To this end the base clock is admittedly a bit low at 1247MHz, however the boost clock is at 1546MHz. As a reminder, AMD is taking a more NVIDIA-like stance with clockspeed advertising, so whereas Fury X’s boost clock was its highest attainable clockspeed (throttling when it couldn’t sustain it), RX Vega’s boost clock is the average clockspeed AMD expects the card to be able to sustain under gaming workloads. The card itself can actually boost even higher than this given a low-powered workload (e.g. something compute-heavy), with both of our sample cards boosting up to 1630MHz.

All told then, relative to its Fury X predecessor, on paper Vega 64 offers 47% higher shader, texture, geometry, and ROP throughput. These numbers don’t factor in Vega’s architecture enhancements, and in practice the actual performance gain will depend on what clockspeeds that the Vega 64 can attain, and conversely how much a given workload benefits from those aforementioned architectural improvements. So as with past architecture launches, the specs are only half of the story and the benchmarks will play the rest.

Paired with the Vega 10 GPU is 8GB of HBM2 memory, in the form of a pair of 4-Hi 4GB stacks. The two stacks are connected to Vega 10 via a 2048-bit wide memory bus running through the silicon interposer, and coupled with HBM2’s improved clockspeeds, gives Vega 10 GPU a lot of memory bandwidth in little space. AMD has clocked the memory at 1.89Gbps, giving the Vega 64 484GB/sec of memory bandwidth. With the original goal for the flagship card being a 2Gbps data rate (for a total of 512GB/sec) this does put Vega 64 at a slight disadvantage versus the previous Fury X. Which means that from an architectural perspective, AMD has to do more with slightly less.

Moving on, for better or worse the Vega 64 is a high-powered card in all senses of the word. AMD’s official board power specification for the card is 295W. Board power is a bit of a new metric for AMD; in previous generations they have published the typical board power of a card, whereas the 295W value here is no longer considered typical. Truthfully I don’t have a full grasp of the difference, but given our data and the fact that this value is higher than the Fury X’s typical board power of 275W, and this seems to function closer to a maximum for AMD. Which means that depending on the scenario a card can draw less than 295W, however as virtually all GPU-bound scenarios are also power-bound scenarios, it’s as good a number as any for a full load power specification.

For AMD, a high board power specification isn’t especially new.

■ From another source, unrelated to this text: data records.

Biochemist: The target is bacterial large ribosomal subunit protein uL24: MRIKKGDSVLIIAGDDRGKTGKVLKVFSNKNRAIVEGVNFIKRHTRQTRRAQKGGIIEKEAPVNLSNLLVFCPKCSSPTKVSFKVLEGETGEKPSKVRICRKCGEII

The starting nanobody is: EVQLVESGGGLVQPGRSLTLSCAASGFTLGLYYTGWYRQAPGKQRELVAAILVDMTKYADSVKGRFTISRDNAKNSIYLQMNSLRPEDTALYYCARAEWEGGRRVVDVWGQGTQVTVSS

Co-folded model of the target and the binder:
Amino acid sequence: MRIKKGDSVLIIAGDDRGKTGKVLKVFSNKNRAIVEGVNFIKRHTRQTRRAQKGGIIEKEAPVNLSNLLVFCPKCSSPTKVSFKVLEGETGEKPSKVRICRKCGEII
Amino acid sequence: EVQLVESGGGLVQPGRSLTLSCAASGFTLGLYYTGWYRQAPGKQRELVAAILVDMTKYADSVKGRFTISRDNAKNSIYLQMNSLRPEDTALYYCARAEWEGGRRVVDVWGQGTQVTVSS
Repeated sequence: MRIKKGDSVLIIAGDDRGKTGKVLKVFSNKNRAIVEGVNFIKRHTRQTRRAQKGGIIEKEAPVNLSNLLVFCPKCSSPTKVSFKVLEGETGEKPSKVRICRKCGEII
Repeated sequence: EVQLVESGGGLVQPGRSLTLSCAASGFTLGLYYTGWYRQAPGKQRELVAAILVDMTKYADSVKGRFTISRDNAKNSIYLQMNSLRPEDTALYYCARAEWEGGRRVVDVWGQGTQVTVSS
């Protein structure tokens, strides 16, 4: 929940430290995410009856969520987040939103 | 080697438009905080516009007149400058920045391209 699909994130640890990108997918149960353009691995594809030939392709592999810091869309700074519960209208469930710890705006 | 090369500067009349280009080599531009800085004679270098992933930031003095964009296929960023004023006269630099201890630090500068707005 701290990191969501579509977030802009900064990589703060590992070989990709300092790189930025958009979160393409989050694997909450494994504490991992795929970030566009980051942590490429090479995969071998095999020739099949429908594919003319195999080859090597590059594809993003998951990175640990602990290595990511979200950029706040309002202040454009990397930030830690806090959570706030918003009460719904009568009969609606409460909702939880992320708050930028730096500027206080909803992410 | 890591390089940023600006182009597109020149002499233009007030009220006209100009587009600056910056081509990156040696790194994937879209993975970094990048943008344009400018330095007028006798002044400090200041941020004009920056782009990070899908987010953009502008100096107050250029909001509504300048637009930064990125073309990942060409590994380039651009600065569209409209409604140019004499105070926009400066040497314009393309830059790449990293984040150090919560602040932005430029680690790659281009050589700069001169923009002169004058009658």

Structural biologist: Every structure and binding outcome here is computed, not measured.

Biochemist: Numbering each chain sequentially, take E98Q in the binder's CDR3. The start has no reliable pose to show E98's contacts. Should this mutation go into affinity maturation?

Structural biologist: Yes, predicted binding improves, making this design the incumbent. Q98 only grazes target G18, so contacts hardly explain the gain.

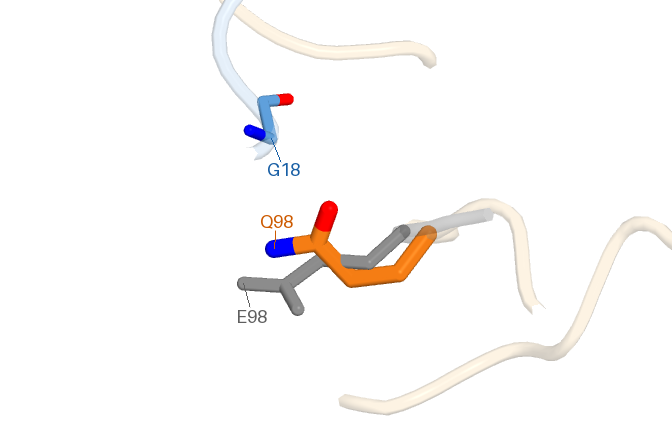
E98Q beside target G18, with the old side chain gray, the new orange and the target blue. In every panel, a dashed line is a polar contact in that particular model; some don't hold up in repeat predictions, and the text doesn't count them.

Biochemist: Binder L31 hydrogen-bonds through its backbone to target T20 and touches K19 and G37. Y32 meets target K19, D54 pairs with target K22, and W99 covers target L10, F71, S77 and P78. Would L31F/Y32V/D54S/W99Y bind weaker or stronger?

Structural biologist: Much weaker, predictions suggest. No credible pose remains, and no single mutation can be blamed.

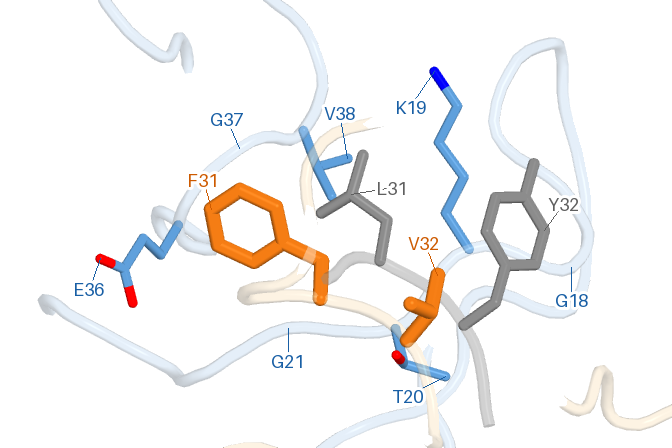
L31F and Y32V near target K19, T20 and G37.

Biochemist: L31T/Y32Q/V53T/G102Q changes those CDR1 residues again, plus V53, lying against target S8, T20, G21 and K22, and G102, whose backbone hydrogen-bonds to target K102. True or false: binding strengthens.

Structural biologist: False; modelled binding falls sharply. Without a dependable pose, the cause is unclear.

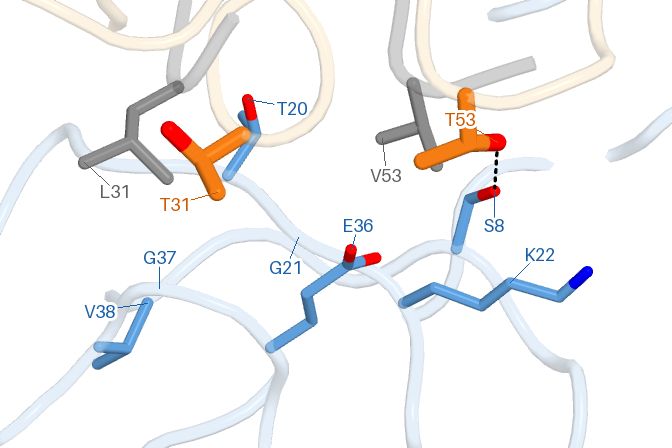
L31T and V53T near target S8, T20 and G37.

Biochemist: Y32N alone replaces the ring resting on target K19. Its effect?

Fury X, Fury, and the R9 290X all shipped with high TBPs as well. But it means buyers should set their expectations accordingly for how the card will compare to past cards and the competition in terms of power consumption, and what acoustics might be like on this blower-based card.

Finally, while we’re not reviewing it today, AMD also has the RX Vega 64 Liquid Cooled edition. AMD is wisely not treating this card as the “baseline” performance of the Vega 64, but rather an enhanced enthusiast edition. This card has a boost clock rating of 1677MHz – 131Mhz above the air cooled card – and should perform a bit better than its non-liquid counterpart. However power consumption has more than gone up to match, with a 345W board power rating. This is going to be a low-volume halo part for enthusiasts who want the fastest Vega 64 possible, regardless of what it means for pricing or power consumption, and AMD is treating it accordingly.

Radeon RX Vega 56

Second on deck for today’s review embargo and arguably the focus of AMD’s promotional efforts is the Radeon RX Vega 56. The lower-tier counterpart to the RX Vega 64, the RX Vega 56 is the obligatory cut-down version of the RX Vega family. This features the same Vega 10 GPU as the Vega 64, however as accurately described in the name, only 56 of the 64 CUs are enabled on this card, leaving it with 3584 stream processors and 224 texture units.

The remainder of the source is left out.